You can usually do this with caching. For example, you can write:
class Foo: def __int__(self, also, other, arguments):
So here we have the std property, but also the _std attribute. If the standard deviation has not yet been calculated, or you change the state of the object so that the standard deviation can change, we set _std to None . Now, if we turn to .std , we first check to see if _std None . If so, we calculate the standard deviation and store it in _std and return. Thus, if the object has not changed, we can simply get it later.
If we change the object so that the standard deviation can change, we return _std back to None to force a re-evaluation if we get access to .std .
If we change the state of the Foo object twice before repeating the standard deviation, we only recount it once. Thus, you can often modify the Foo object, and there are no additional costs (next to) (except for setting self._std - None ). Therefore, if you have a huge data set, and you are updating it a lot, you will only make an effort to calculate the standard deviation again, when you really need it.

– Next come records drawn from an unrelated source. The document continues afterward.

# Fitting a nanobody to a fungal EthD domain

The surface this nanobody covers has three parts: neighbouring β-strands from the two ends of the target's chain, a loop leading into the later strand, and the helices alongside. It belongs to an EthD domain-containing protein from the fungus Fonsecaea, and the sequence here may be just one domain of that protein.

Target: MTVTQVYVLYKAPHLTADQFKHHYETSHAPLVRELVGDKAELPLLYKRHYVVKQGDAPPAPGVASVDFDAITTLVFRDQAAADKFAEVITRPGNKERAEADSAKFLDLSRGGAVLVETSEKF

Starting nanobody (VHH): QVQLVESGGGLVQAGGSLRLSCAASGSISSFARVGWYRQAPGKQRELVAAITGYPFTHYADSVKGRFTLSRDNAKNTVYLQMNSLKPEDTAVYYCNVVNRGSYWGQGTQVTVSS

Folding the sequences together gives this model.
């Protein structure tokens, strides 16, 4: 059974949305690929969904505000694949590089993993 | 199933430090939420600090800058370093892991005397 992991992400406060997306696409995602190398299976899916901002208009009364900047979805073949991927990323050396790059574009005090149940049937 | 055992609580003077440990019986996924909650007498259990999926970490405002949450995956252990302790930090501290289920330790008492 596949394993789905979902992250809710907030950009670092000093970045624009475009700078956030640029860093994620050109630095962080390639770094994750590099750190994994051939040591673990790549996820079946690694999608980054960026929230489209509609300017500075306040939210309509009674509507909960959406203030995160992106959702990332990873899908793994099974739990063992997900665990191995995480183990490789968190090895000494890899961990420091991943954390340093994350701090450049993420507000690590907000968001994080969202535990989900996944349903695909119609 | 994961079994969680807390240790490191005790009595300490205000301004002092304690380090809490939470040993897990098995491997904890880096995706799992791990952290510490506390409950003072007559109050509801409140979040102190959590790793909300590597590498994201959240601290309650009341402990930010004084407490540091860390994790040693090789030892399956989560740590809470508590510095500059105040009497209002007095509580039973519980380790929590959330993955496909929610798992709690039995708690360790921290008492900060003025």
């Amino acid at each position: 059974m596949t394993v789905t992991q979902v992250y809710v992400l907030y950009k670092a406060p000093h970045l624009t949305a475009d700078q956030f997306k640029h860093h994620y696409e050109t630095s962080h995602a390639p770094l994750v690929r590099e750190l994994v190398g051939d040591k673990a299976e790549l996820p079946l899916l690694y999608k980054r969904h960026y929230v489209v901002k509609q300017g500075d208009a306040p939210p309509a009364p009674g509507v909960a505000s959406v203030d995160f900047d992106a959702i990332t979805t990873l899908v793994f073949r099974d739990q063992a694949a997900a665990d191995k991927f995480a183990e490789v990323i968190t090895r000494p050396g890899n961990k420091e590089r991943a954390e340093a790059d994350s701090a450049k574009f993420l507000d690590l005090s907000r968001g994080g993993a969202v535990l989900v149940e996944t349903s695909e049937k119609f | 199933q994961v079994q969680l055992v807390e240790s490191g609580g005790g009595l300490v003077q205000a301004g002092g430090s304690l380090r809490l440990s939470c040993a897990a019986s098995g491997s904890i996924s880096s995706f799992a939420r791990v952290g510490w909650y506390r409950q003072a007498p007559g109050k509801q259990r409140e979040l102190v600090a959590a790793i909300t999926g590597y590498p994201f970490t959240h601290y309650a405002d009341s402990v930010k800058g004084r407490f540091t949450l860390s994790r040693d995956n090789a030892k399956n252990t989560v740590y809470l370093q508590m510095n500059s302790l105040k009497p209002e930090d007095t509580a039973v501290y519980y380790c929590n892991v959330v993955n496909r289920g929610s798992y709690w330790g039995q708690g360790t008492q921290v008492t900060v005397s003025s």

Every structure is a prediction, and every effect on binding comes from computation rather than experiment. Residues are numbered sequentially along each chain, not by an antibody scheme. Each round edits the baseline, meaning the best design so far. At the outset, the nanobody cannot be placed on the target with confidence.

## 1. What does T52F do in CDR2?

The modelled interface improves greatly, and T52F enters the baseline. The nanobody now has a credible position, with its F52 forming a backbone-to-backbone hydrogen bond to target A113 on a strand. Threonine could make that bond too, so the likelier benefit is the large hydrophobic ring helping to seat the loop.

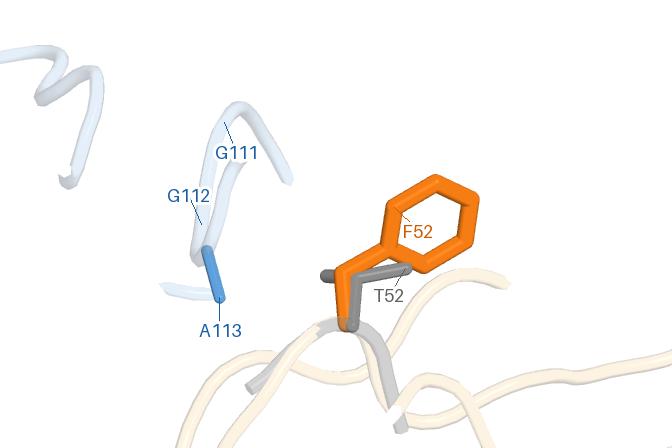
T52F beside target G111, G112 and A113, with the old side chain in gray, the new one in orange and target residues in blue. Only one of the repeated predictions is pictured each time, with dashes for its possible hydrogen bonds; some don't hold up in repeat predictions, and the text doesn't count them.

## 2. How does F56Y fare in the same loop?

In addition, it may also be an opportunity to update statistical measures in case it is (very) cheap. Say, for example, you have a list of objects that you often update in bulk. If you increase all elements with a constant, then the average value will also increase with this constant. Thus, functions that change state, so that some metrics can be easily changed, can update metrics, rather than create these None .
Note that .std is a property or the function does not matter. The user does not need to know how often this needs to be calculated. The std() function ensures that after its calculation, the second search will be quite fast.